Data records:
+ + + + + + +
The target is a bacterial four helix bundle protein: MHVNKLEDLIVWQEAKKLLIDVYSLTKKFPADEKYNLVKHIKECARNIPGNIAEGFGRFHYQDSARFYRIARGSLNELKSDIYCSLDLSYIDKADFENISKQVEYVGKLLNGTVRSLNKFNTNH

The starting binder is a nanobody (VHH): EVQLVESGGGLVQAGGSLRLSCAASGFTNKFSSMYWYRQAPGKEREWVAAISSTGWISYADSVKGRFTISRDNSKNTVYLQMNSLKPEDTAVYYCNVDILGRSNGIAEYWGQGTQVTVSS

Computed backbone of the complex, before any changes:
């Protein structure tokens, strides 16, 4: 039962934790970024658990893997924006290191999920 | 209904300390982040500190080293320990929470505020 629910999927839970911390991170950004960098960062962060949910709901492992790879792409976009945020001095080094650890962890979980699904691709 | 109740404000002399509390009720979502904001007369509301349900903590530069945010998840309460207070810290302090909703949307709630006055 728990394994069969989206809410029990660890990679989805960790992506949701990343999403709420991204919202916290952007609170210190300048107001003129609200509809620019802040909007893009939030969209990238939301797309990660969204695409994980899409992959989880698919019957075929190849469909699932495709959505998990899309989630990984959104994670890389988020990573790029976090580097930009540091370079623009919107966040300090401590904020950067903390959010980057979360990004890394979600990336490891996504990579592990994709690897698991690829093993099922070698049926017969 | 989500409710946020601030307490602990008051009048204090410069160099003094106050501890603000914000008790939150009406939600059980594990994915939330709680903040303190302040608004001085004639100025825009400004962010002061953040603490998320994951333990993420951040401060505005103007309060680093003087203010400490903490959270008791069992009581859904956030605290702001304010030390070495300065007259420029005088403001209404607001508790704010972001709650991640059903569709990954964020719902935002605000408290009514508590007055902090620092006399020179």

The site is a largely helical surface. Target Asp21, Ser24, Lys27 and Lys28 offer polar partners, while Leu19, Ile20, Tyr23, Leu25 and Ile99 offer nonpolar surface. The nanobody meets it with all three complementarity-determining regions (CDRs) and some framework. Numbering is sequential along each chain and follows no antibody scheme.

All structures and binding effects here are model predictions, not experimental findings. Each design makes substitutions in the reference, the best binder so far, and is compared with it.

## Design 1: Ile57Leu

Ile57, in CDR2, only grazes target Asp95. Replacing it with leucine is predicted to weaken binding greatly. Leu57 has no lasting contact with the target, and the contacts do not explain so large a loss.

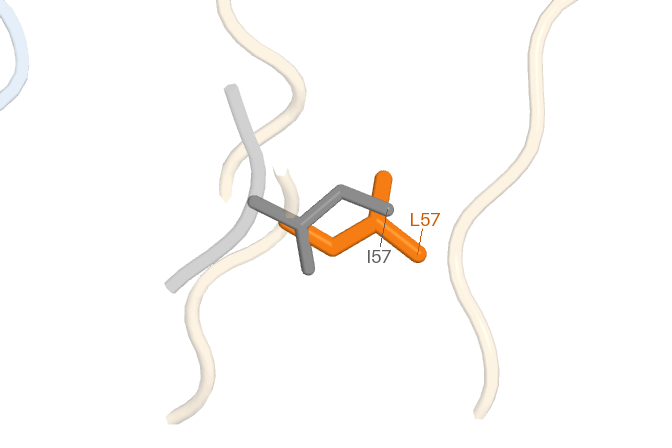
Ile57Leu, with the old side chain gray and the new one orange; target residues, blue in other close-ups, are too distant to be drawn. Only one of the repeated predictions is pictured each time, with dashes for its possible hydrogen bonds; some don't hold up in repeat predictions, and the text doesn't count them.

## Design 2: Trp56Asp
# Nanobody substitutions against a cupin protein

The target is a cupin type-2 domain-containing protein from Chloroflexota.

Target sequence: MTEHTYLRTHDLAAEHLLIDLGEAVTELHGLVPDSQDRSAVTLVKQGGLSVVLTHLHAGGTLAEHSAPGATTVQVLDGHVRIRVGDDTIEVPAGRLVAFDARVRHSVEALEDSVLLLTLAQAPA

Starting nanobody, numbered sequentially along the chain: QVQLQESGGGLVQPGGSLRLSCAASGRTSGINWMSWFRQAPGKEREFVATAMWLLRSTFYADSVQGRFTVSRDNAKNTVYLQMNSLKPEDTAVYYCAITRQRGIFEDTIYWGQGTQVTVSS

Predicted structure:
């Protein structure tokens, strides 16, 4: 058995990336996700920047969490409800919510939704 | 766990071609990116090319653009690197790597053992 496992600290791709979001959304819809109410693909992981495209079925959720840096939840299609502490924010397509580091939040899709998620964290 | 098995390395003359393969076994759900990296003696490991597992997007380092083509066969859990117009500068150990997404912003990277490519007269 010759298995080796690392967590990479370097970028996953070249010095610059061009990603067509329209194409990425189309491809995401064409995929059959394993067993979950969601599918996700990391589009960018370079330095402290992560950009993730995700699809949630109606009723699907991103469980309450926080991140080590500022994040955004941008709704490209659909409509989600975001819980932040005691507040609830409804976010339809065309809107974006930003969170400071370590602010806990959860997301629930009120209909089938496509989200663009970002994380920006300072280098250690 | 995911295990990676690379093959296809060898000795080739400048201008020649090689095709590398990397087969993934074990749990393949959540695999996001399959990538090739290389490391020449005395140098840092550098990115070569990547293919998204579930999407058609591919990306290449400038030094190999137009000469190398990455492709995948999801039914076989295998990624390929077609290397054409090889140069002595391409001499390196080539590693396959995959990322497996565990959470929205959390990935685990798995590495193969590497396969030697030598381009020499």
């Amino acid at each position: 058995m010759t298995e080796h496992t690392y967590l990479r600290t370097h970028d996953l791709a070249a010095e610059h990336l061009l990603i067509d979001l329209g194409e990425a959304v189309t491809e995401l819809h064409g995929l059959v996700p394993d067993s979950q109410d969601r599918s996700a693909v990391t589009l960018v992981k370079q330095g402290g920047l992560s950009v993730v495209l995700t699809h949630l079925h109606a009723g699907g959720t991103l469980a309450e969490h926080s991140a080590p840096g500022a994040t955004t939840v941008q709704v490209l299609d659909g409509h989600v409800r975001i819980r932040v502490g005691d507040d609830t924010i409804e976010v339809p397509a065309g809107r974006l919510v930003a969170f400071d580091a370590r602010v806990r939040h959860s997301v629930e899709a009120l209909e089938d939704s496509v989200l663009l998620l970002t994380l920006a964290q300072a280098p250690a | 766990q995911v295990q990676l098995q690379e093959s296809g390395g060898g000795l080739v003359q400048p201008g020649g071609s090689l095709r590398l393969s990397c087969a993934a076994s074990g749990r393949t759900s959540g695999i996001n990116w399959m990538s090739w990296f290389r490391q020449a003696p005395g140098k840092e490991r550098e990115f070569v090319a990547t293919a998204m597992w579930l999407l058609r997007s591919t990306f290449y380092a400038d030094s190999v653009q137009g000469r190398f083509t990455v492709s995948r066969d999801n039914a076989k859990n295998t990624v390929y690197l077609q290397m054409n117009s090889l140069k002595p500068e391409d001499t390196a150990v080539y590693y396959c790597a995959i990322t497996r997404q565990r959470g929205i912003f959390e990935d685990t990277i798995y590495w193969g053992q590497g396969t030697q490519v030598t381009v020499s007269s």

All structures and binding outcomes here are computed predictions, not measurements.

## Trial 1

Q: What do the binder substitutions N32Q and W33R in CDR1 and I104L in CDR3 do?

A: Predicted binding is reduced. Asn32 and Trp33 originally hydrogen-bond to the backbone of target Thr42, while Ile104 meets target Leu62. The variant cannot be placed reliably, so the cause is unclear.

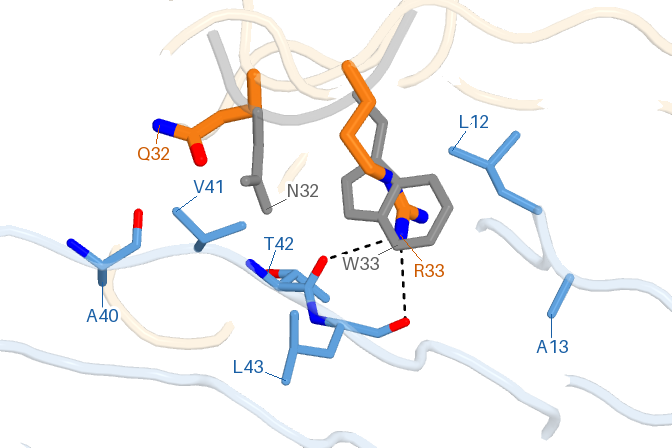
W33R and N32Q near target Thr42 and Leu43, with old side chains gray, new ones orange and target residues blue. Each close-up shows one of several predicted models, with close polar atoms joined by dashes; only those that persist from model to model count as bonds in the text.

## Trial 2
+ + + + + + +
» Task item
The answer must be every line from the entries above that holds the string "backbone".

» Solution to this task
Computed backbone of the complex, before any changes:
A: Predicted binding is reduced. Asn32 and Trp33 originally hydrogen-bond to the backbone of target Thr42, while Ile104 meets target Leu62. The variant cannot be placed reliably, so the cause is unclear.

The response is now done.